**Provided data:**
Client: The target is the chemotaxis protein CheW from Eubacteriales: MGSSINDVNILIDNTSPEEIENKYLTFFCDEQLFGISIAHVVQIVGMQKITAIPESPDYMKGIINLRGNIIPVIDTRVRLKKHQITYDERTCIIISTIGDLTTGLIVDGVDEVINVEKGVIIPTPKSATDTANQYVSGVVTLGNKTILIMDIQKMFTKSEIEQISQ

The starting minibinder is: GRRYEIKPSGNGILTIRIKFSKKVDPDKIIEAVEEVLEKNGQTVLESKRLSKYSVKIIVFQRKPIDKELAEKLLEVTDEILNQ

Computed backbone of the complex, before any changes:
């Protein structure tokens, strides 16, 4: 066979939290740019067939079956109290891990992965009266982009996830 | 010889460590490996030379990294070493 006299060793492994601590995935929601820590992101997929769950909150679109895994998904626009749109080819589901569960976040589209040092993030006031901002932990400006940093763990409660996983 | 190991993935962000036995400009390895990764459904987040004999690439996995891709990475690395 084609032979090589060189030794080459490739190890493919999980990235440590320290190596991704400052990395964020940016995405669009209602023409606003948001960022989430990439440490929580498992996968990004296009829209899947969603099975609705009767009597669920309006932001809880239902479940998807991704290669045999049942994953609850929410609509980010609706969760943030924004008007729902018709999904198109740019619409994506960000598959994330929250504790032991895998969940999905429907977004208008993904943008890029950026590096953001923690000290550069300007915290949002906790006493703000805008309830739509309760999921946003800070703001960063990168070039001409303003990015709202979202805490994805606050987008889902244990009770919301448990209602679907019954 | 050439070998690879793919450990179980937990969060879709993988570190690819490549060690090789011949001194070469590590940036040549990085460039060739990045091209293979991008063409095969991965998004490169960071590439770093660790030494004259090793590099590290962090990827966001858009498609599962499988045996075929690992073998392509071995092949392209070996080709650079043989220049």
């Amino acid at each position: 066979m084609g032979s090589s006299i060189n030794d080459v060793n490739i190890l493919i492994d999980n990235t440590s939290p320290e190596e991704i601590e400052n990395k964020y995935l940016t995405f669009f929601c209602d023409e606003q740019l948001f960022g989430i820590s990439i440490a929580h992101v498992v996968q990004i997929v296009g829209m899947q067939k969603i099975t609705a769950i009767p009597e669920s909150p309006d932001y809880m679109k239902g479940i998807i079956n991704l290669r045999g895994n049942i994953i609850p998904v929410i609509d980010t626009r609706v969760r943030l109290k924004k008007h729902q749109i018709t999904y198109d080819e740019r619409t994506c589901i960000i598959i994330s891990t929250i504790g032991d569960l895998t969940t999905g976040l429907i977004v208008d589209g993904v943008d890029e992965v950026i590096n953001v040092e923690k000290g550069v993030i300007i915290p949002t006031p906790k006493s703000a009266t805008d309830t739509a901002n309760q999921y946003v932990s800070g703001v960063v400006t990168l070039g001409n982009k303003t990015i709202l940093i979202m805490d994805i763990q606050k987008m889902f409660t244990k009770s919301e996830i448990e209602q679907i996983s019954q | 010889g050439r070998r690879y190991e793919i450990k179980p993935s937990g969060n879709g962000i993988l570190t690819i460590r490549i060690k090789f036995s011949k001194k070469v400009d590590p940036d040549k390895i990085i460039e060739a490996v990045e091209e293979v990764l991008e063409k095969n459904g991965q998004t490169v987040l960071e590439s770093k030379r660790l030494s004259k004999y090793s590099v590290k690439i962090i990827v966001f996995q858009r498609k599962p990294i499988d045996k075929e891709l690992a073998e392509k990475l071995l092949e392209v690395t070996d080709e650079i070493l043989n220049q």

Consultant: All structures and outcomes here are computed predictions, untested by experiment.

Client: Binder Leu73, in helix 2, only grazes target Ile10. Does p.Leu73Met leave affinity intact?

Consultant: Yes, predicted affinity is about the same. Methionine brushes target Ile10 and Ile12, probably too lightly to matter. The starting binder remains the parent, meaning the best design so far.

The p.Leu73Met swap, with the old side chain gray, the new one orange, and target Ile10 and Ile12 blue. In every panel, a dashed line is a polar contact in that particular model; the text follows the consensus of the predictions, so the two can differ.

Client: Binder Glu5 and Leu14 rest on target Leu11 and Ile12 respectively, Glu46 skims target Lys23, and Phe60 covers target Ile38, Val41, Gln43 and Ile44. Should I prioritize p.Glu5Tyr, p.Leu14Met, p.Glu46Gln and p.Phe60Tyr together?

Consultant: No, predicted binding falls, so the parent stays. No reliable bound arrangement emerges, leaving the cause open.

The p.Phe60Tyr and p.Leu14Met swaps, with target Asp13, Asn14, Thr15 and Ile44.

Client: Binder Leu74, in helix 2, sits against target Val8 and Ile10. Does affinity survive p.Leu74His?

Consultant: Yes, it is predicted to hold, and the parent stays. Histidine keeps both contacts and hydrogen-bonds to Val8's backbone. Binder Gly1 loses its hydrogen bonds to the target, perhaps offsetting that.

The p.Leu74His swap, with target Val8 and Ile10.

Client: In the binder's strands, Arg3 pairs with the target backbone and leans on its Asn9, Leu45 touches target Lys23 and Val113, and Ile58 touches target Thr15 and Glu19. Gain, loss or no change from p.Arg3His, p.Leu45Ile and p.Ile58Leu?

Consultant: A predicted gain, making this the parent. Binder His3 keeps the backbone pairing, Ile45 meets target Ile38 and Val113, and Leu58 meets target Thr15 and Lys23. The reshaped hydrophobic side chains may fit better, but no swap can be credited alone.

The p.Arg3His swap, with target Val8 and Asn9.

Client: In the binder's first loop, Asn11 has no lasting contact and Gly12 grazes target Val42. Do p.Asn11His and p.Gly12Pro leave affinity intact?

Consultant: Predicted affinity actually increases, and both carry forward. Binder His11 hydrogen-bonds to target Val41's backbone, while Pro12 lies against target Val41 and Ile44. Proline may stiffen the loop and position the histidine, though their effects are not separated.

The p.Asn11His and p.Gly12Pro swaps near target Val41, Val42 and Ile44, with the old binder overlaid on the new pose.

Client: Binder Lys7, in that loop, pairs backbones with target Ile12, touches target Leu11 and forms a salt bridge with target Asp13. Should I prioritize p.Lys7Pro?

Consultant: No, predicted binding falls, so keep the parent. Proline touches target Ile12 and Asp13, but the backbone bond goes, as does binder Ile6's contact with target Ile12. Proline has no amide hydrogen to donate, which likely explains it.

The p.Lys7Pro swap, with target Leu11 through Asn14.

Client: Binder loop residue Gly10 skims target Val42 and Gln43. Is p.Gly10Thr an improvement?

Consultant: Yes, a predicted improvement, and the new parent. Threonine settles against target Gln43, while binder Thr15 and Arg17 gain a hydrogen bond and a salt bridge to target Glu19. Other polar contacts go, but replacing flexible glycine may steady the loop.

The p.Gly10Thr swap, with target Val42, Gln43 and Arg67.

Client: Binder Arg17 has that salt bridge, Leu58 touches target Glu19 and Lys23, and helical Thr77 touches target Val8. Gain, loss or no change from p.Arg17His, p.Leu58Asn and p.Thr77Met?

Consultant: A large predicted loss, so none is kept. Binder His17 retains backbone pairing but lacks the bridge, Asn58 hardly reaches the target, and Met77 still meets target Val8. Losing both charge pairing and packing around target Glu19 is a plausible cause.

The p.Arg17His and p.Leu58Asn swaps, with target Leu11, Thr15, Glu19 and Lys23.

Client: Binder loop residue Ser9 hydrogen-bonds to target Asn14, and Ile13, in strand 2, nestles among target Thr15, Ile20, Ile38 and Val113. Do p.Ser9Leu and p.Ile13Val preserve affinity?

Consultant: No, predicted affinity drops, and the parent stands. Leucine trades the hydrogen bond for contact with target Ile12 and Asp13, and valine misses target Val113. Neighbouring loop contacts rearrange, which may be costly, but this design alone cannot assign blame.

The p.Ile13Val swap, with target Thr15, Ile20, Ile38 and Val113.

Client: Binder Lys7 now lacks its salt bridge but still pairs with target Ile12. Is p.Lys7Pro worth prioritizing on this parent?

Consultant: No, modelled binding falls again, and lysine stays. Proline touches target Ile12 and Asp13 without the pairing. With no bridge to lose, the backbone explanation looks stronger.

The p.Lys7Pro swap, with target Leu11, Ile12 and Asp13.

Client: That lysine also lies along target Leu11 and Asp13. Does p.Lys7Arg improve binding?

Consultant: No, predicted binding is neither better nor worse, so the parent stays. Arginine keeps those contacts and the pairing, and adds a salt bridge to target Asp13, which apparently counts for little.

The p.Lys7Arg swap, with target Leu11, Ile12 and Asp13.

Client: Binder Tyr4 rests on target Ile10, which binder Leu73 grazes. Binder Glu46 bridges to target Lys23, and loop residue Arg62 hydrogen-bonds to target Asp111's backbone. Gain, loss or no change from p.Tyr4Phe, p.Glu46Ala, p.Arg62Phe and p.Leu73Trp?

==

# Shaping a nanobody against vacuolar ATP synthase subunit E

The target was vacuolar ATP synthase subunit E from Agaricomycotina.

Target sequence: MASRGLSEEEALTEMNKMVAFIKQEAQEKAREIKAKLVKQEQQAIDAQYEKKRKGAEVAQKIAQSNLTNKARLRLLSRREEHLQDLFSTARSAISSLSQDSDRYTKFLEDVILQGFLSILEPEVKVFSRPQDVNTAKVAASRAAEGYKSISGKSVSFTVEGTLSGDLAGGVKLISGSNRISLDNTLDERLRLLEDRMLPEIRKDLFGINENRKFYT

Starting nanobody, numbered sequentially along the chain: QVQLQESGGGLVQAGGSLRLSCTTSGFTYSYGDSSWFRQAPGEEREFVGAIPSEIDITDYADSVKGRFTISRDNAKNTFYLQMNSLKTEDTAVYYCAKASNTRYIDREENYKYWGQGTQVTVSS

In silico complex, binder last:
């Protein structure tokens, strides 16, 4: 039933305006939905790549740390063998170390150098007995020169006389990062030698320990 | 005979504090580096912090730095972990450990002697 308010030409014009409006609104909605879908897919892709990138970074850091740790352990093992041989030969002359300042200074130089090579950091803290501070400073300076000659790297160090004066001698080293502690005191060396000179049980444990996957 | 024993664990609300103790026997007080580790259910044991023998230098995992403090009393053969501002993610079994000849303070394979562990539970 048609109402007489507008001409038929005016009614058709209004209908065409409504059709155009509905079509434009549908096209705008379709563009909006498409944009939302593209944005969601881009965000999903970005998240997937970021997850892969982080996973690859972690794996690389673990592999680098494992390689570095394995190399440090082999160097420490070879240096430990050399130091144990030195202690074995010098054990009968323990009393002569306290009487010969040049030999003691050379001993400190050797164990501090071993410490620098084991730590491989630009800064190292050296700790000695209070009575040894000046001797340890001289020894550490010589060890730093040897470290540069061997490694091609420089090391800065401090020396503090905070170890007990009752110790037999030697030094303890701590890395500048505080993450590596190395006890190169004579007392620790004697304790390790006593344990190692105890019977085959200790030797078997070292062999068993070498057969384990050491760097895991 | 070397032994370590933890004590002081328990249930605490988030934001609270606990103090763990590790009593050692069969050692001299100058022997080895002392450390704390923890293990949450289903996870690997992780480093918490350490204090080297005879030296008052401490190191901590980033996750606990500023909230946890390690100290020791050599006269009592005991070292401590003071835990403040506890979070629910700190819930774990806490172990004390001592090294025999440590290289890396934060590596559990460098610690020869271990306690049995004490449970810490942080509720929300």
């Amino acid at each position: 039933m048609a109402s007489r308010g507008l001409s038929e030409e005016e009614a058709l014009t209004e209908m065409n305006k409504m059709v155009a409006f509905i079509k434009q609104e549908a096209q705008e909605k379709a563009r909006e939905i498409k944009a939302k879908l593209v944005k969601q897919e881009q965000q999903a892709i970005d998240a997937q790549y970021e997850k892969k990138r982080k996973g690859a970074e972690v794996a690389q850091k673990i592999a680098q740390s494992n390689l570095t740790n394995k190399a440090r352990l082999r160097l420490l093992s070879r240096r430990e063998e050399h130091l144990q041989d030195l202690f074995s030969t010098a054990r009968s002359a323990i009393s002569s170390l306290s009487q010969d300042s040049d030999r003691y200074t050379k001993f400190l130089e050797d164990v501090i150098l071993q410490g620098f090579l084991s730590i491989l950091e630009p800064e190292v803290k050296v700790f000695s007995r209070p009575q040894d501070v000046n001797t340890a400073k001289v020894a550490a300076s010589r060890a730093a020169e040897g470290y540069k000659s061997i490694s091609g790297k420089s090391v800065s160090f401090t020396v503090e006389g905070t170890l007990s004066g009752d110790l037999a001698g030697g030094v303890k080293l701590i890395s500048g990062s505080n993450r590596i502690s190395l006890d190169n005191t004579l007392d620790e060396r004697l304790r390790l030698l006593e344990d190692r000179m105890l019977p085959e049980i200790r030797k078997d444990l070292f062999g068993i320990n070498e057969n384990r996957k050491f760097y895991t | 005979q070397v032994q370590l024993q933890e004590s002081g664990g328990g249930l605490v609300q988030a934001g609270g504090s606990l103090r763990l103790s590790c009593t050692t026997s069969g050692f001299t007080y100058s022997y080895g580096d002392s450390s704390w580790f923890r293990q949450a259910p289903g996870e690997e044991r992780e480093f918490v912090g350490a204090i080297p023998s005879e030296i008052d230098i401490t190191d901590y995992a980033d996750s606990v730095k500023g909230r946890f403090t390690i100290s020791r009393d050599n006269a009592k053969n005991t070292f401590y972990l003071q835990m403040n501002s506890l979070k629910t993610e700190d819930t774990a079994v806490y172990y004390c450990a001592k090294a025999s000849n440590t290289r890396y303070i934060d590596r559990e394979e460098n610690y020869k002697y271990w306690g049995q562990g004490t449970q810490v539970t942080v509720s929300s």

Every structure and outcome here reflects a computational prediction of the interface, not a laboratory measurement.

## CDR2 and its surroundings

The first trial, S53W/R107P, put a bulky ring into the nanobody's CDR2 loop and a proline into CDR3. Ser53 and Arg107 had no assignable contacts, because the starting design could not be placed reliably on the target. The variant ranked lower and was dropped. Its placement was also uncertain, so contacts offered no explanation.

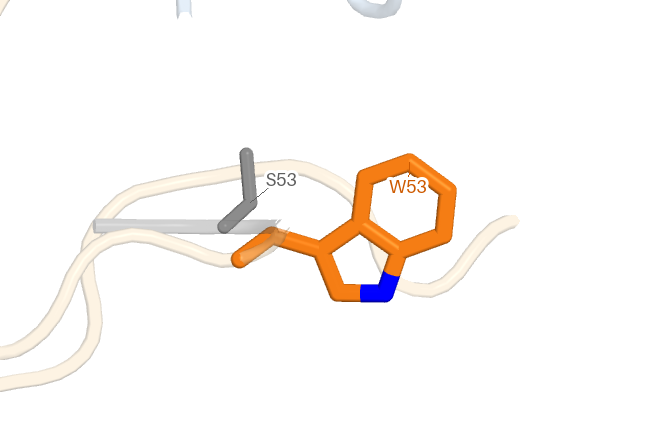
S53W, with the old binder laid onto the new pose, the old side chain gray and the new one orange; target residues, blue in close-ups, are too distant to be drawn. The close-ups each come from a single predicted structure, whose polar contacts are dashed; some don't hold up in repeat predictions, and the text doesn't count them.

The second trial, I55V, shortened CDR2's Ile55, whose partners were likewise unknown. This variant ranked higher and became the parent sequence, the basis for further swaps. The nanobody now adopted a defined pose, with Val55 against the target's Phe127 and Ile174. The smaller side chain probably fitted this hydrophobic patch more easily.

**Task goal:** All lines above from the one with "Client: The target" to the one with "Computed backbone of", inclusive, should be copied exactly, and no other lines.

**Output below:**
Client: The target is the chemotaxis protein CheW from Eubacteriales: MGSSINDVNILIDNTSPEEIENKYLTFFCDEQLFGISIAHVVQIVGMQKITAIPESPDYMKGIINLRGNIIPVIDTRVRLKKHQITYDERTCIIISTIGDLTTGLIVDGVDEVINVEKGVIIPTPKSATDTANQYVSGVVTLGNKTILIMDIQKMFTKSEIEQISQ

The starting minibinder is: GRRYEIKPSGNGILTIRIKFSKKVDPDKIIEAVEEVLEKNGQTVLESKRLSKYSVKIIVFQRKPIDKELAEKLLEVTDEILNQ

Computed backbone of the complex, before any changes:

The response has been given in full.